1. The problem statement, all variables and given/known data

Consider two points located at $$\bold{r}_1$$ and $$\bold{r}_2$$ separated by a distance $$r = |\bold{r}_1 - \bold{r}_2|$$. Find a vector $$\bold{A}$$ from the origin to a point on the line between $$\bold{r}_1$$ and $$\bold{r}_2$$ at distance $$xr$$ from the point at $$\bold{r}_1$$, where $$x$$ is some number.

2. Relevant equations

3. The attempt at a solution

So would it be $$\frac{x}{\sqrt{2}}\bold{r}_1 + \frac{x}{\sqrt{2}}\bold{r}_2$$?

2. Nov 27, 2007

### HallsofIvy

Staff Emeritus
No, it wouldn't! For one thing, the two coefficients are the same. If x is not 1/2, then the point will not be equidistant from the two points so the equation should not be symmetric. Where did you get that $\sqrt{2}$?

3. Sep 6, 2008

### rkbgt

I have this same question on my homework problem set. I got something completely different. It takes up a the entire width of a piece of notebook paper and is two lines tall.

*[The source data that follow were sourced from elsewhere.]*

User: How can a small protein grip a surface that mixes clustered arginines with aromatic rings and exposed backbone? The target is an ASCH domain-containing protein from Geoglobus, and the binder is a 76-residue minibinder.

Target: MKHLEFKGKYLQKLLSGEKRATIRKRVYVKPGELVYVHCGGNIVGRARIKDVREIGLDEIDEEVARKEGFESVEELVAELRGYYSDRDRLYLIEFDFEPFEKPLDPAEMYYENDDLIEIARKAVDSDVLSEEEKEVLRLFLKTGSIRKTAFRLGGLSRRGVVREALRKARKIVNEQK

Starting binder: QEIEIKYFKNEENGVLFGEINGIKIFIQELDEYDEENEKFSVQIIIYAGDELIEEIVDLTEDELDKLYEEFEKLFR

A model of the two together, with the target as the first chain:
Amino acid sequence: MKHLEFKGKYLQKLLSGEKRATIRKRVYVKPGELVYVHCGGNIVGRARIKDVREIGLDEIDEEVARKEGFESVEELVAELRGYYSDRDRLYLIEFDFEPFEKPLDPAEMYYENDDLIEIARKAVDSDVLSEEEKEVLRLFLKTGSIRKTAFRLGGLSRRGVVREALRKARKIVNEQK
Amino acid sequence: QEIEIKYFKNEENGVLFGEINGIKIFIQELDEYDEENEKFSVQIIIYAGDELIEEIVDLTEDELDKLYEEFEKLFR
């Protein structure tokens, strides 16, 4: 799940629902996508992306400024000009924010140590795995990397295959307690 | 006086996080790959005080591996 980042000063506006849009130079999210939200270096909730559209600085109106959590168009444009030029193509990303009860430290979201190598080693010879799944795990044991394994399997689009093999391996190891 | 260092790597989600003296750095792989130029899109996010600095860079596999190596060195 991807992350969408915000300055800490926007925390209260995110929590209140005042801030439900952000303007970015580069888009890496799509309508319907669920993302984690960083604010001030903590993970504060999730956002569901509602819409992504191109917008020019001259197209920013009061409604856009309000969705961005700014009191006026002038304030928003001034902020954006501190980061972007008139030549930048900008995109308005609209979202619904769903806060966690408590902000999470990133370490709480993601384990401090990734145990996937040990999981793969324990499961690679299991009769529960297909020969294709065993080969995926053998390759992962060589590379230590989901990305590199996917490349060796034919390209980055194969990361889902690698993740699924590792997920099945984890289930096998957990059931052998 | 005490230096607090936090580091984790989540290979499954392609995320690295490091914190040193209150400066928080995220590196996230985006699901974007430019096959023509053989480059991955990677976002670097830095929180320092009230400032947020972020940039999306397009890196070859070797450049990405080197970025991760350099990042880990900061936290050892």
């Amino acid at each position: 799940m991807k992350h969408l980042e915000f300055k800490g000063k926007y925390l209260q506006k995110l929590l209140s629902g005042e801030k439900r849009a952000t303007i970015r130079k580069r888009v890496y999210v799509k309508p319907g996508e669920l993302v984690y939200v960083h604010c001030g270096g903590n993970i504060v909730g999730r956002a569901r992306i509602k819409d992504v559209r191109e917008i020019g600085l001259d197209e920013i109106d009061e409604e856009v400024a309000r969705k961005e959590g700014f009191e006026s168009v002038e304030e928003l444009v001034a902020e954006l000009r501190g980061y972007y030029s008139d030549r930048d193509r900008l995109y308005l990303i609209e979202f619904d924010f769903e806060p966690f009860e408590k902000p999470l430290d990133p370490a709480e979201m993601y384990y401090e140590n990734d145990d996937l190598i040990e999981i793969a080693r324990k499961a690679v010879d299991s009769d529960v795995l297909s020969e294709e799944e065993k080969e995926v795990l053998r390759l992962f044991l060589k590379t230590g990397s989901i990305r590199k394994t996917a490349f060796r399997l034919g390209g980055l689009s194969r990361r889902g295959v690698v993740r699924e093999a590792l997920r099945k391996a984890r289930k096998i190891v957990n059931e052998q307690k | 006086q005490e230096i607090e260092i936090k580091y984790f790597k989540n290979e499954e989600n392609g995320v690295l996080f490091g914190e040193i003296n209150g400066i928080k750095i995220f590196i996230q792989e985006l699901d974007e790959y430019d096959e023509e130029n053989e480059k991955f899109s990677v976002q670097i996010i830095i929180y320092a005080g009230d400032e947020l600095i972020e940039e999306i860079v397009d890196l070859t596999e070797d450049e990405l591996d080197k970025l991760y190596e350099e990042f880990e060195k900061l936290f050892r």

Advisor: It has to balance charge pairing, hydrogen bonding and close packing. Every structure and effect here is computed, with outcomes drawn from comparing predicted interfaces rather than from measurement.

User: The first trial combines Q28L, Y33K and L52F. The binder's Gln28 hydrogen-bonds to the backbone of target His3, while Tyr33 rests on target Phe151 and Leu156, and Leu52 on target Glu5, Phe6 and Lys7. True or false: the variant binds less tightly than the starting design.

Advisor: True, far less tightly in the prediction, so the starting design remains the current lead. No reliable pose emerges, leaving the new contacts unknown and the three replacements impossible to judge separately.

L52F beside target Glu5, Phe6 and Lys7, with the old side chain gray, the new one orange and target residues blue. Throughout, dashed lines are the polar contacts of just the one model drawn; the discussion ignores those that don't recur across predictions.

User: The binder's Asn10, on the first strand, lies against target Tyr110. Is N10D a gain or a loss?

Can anyone solve this so I can check my answer?

4. Sep 6, 2008

### HallsofIvy

Staff Emeritus
If x is just "some number", then, in general, the new point will not be between r1 and r2. If x is between 0 and 1, then it will be.

Try (1-x)r1+ xr2

Notice that if x= 0, that is just r1 itself, which "0r" from r1. If x= 1, that is just r2 which is distance "1r" from r2. Finally, if x= 1/2, that is (r1+ r2)/2, the midpoint.

5. Sep 6, 2008

### tiny-tim

Welcome to PF!

Hi rkbgt! Welcome to PF!

hmm … shouldn't take that long …

if you show us how it begins, maybe we can help …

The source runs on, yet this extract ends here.